Contribution on roots of Czech cantiones just published in the prestigious musicological journal
The roots of the vibrant culture of cantiones, which developed fully in Bohemia from the second half of the 14th century onwards, are the subject of a paper by Hana Vlhová-Wörner, "Benedicamus Domino tropes in the monastery of Benedictine nuns at St George's, Prague", which has just been published in the prestigious journal Early Music (Oxford University Press). The paper is freely available at https://doi.org/10.1093/em/caac053.

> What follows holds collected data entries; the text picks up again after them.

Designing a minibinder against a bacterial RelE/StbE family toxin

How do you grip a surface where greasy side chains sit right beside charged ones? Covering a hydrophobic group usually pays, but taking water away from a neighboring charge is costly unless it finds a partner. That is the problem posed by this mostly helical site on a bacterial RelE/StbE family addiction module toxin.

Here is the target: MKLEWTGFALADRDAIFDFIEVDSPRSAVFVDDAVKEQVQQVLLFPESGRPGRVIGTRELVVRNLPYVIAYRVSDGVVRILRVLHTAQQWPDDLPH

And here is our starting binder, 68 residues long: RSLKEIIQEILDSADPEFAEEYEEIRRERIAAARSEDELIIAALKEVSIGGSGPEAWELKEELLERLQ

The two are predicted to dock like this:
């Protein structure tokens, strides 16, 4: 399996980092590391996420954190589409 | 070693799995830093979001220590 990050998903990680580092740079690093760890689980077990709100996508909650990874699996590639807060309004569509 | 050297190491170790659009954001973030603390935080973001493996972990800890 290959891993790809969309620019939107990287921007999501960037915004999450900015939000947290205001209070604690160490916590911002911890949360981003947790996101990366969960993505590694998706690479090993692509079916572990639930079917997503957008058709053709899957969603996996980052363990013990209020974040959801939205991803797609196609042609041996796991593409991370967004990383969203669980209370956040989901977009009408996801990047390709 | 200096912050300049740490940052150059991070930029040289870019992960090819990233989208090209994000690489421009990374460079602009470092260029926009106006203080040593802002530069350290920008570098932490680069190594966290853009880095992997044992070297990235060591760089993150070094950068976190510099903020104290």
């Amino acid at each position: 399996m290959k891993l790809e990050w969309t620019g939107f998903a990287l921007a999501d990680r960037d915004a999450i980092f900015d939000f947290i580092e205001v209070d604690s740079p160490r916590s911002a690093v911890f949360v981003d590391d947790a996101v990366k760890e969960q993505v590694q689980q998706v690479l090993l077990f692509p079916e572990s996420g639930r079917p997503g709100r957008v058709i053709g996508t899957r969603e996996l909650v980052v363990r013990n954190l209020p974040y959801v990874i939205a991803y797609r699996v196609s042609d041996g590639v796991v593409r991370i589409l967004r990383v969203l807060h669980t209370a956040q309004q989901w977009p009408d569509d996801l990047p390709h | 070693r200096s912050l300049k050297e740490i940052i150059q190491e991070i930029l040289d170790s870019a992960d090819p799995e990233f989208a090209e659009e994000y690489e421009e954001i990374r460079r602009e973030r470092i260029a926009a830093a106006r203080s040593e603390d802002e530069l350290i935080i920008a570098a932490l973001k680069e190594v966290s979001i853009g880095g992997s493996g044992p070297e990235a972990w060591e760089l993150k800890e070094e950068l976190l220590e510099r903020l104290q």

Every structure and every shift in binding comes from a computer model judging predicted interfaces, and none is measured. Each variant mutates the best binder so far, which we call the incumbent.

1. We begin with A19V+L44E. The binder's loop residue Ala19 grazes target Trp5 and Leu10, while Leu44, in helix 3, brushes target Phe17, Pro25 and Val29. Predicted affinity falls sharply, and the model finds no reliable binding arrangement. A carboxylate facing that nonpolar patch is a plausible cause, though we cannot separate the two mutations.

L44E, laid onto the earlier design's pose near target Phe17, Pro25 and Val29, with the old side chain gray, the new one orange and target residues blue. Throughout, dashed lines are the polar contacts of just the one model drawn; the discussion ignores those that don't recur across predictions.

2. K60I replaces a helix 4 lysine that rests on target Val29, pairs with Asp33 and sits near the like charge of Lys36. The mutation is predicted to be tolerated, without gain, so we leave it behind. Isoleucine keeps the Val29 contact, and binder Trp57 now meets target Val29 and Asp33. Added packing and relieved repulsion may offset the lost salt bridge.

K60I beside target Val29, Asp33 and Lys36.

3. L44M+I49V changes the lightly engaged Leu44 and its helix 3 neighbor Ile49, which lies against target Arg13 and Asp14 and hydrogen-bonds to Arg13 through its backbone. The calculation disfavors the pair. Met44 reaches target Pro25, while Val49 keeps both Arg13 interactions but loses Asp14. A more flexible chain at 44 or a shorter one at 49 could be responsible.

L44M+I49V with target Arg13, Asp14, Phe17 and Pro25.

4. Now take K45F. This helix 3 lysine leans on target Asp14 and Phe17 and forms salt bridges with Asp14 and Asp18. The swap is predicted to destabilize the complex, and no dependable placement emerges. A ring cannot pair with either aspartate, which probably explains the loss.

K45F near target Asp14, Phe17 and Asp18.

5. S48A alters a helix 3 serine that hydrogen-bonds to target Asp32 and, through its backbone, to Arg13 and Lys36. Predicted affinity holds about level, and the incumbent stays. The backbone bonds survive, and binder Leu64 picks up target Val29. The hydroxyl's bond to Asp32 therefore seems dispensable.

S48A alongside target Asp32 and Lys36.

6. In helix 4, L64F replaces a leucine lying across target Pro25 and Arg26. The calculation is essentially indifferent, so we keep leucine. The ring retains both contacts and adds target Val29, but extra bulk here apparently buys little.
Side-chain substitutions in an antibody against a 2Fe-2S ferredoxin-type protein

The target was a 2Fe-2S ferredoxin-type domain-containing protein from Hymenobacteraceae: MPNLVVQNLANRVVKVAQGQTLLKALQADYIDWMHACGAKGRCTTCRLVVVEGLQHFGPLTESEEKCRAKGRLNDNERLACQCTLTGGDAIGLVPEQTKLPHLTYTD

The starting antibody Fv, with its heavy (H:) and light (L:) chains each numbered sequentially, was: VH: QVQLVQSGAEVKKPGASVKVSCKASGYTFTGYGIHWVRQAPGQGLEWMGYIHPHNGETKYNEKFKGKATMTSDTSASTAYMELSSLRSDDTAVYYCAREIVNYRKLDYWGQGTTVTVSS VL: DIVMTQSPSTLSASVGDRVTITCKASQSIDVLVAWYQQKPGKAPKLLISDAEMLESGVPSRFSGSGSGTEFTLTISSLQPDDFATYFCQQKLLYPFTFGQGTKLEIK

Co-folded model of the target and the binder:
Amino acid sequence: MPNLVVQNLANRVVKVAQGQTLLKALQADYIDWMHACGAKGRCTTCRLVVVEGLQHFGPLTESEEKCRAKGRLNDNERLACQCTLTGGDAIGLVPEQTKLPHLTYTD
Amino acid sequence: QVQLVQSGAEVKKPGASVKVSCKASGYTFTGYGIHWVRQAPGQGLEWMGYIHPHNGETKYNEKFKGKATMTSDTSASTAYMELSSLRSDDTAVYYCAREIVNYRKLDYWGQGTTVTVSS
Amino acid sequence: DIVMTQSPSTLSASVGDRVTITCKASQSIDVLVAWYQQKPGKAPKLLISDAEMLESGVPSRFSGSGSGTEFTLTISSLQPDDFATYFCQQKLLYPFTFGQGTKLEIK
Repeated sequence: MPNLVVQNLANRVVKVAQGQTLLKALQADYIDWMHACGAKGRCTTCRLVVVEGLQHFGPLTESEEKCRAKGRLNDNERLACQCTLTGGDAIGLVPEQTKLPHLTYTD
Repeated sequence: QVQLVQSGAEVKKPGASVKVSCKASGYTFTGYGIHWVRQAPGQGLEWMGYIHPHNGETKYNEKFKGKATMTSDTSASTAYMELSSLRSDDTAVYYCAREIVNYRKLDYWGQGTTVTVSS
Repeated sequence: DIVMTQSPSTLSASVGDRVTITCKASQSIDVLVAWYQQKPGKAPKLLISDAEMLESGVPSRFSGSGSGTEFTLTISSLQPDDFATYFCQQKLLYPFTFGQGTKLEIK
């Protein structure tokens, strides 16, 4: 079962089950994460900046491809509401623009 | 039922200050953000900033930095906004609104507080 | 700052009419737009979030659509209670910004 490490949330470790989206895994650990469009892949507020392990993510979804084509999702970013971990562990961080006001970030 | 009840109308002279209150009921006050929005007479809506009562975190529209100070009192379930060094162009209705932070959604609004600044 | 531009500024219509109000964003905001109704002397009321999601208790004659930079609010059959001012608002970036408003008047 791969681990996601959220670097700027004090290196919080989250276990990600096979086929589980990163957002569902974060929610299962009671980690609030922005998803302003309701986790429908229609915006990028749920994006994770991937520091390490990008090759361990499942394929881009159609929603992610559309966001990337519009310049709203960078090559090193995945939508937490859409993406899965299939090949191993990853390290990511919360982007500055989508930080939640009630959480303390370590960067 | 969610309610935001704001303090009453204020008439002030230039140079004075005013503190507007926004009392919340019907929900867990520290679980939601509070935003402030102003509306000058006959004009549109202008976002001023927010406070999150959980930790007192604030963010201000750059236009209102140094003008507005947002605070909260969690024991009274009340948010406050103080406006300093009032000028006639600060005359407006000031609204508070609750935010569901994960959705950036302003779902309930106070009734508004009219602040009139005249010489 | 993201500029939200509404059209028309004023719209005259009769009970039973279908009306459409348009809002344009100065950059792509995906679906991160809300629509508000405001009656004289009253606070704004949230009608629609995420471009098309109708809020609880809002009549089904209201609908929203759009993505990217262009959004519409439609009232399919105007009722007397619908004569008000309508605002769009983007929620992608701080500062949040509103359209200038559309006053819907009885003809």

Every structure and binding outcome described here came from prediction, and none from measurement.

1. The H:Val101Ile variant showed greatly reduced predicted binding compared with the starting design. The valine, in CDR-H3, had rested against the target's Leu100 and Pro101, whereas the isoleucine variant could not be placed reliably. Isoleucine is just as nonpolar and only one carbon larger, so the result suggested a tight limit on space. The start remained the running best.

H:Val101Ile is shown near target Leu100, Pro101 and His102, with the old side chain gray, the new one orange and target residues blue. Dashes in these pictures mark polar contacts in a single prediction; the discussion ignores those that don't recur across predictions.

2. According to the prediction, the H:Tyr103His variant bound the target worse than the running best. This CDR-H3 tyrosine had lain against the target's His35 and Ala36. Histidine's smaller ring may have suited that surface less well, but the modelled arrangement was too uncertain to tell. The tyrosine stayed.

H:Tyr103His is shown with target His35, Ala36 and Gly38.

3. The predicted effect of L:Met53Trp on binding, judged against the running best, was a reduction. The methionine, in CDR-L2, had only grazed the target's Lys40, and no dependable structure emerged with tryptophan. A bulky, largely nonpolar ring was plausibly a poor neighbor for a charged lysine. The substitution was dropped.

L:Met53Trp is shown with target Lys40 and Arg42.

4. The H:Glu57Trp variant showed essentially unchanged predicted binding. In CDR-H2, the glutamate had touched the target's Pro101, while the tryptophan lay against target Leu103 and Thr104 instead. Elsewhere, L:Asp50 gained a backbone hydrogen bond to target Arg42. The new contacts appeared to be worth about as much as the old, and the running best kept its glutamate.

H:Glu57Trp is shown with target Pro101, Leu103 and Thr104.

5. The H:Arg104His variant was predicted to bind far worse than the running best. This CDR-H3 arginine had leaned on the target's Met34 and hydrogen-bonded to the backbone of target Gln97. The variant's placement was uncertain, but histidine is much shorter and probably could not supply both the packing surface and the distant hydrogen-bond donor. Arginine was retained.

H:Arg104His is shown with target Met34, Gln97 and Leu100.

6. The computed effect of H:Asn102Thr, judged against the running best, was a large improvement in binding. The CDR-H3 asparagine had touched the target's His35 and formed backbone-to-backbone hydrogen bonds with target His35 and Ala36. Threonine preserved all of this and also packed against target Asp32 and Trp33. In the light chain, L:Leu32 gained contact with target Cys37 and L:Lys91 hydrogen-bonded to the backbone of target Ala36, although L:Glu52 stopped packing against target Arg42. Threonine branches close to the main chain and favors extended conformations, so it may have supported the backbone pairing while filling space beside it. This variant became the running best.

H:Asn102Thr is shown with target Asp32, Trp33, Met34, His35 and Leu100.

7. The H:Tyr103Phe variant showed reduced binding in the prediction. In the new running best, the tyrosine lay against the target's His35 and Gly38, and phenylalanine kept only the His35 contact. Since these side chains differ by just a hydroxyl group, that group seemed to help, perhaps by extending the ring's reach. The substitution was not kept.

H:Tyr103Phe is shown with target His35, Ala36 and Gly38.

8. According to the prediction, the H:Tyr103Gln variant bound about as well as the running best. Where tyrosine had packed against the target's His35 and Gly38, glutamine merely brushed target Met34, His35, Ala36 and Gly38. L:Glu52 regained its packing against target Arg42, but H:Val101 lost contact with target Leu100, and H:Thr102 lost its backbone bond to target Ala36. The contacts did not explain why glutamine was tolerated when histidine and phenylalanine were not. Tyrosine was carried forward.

The extraordinarily rich repertory of tropes for Benedicamus Domino has been known at the latest since Václav Plock's critical edition of 1985. The varied selection of melodies and poetic forms heard in the premises of this leading Czech Benedictine monastery clearly speaks against the prejudices formulated in the older literature, which quoted with a certain sneer medieval references to singing of nuns with 'croaky voices'. The research journey to find the sources of this remarkable collection leads in many cases west of the Rhine and reveals many surprises. If there were still doubts as to whether there was a book in Prague with motets before 1300, they are dispelled by a look at the trope of the Laus Domino resonet, which later developed to a popular cantio in Bohemia. And when might this repertoire have arrived in Bohemia? Possibly even in several waves, the first of them probably as early as the first half of the 13th century, along with the rich repertory of mass tropes that was introduced to the neighbouring St. Vitus Cathedral at this time.